Posted by: Groggie | January 24, 2013 at 04:31 PM
I always here "Content this" and "Content that" -- I mean, don't get me wrong, more is better, but over-all am happy with the service.
I have netflix running a couple hours a day -- I have yet to find "Nothing to Watch"
The BBC and UK content alone (aka, shows I have never seen before) gives me plenty to watch. My Que is HUGE.
I am always up for more Content, but I don't view it as a necessity right now.
Posted by: Harry | January 24, 2013 at 06:21 PM
Congrats on NF for getting their stock back to almost $150, or about half what it was 18 months ago. But it's triple what it was 6 months ago, so they deserve some credit and I'll go back to capitalization the NF now.
And it's still a way better experience than Hulu Plus or Amazon Prime. Even if they had all the same shows and movies most of Amazon's wouldn't be included with Prime and most of Hulu's would only be free on PC, not on TV with paid Hulu Plus. NF wins.
Posted by: rjejr | January 24, 2013 at 08:12 PM
even Hulu Plus doesn't allow all shows on TVs, just internet (Simpsons, 30 Rock, Kimmel)
Posted by: Alfred Pennyworth | January 25, 2013 at 06:57 AM
Amazon still offers better picture quality than Netflix...by far.
73" tv owner.
Posted by: DLP | January 26, 2013 at 06:11 PM
I'll take my 47" LED over your 73" CRT any day DLP.
Posted by: CordCutter | January 26, 2013 at 07:29 PM
I joined Hulu Plus and noticed a logo in the corner. I called customer service and asked if their programs have logos on all movies and TV shows? She said yes and it was the fastest cancellation to date for me.
BTW, I'll take my Optima DLP Home Theatre Projector with a 9 foot picture over any systems mentioned here. No flat screen replicates film as I was a projectionist for 20 years and they look horrible, especially the CGI.
However if it has recently been shot digitally I'd give it a pass. The CRT would actually win with older films. Projecting with a video projector makes any format look like it did in the cinemas somehow. Includes TV shows. Give it a try!

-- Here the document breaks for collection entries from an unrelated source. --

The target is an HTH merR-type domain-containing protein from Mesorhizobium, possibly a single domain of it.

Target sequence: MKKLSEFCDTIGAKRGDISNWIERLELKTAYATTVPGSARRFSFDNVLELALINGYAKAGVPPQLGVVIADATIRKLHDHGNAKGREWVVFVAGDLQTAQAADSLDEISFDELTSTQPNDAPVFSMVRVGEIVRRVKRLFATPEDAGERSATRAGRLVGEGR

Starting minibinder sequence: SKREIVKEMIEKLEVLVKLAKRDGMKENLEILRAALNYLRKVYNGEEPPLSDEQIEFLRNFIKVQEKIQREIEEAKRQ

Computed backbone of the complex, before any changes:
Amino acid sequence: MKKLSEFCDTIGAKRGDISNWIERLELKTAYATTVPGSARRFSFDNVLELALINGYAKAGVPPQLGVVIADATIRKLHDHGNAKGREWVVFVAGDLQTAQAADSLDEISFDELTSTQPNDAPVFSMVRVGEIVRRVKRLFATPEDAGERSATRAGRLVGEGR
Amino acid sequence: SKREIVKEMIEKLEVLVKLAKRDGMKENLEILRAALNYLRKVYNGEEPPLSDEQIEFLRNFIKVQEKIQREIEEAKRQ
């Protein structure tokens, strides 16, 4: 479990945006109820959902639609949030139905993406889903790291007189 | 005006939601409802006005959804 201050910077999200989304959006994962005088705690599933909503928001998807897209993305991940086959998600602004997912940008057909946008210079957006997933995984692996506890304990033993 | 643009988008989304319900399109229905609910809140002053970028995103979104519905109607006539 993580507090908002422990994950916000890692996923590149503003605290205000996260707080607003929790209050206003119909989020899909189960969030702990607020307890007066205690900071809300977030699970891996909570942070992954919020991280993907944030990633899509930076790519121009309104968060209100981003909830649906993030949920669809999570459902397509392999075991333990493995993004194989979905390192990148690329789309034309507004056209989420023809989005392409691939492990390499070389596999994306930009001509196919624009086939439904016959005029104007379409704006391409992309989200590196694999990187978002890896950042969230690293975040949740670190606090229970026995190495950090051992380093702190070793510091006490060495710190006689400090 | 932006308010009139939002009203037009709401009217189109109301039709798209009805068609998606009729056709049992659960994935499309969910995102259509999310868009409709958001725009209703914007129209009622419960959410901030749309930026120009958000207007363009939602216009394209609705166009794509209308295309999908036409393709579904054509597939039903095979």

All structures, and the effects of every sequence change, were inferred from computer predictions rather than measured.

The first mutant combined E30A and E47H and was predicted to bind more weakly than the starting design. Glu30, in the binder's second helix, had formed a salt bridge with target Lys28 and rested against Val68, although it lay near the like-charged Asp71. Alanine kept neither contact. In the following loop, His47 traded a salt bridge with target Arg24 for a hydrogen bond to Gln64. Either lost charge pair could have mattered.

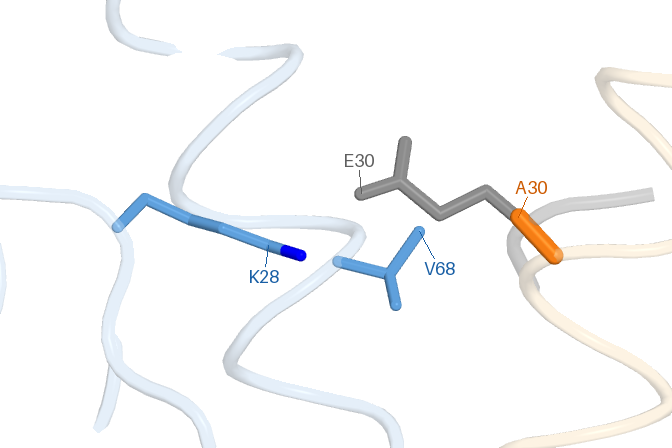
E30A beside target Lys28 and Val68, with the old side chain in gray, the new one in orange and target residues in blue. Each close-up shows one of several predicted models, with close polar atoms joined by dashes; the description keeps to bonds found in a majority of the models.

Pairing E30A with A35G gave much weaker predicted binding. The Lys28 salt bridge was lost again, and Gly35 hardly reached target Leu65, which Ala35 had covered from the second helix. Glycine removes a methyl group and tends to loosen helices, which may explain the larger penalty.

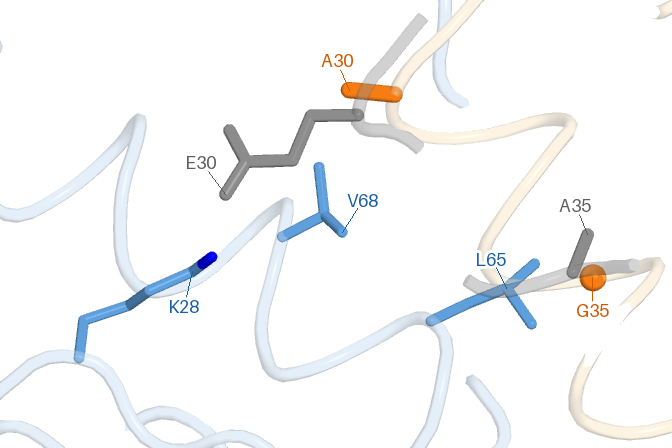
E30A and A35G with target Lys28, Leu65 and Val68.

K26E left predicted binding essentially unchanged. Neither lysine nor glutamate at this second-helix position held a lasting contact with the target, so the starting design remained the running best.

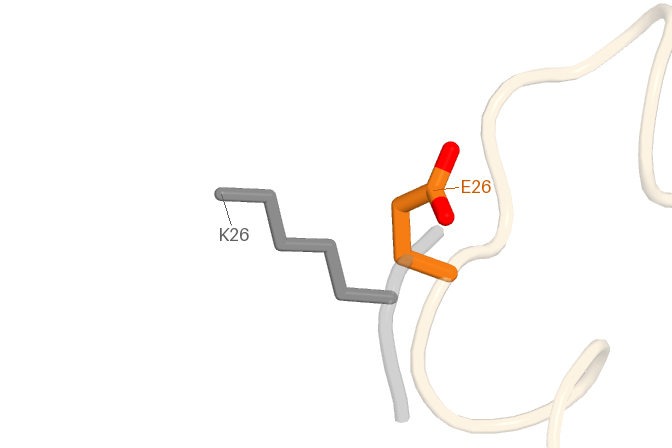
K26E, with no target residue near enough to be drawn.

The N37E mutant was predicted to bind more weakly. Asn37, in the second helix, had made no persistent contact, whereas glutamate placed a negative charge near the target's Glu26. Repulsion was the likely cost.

Interestingly enough we still have a 61' Toshiba big screen from 1996 still going strong in the back room. We're wagering between the dog and this set.
Posted by: Peter Davenport | January 29, 2013 at 05:03 AM
Jeez the drop in DVD subscribers is unsettling, and strangely less than expected. Is it that customers are just cutting back on spending so much on Netflix but want to keep DVD, or do those people actually not care to receive discs by mail?
Posted by: Galagatron | January 30, 2013 at 08:29 PM
They are almost giving the DVDs away at Walmart. They even had a Blu-ray double disc edition of "Sucker Punch" for $1.96 during Black Friday that went for much more than that not too long ago. I'm guessing streaming, added with the cost of DVDs and TV show clearances are helping to kill the subscriber base.
I think technology and the change in the new generation that doesn't have 20th century pop culture baggage means they don't collect as much as the people like us who were amazed at the thought of owning a VCR and actually renting or buying our own shows. Then again there's bit torrents, ugh. Love killing my own reasons.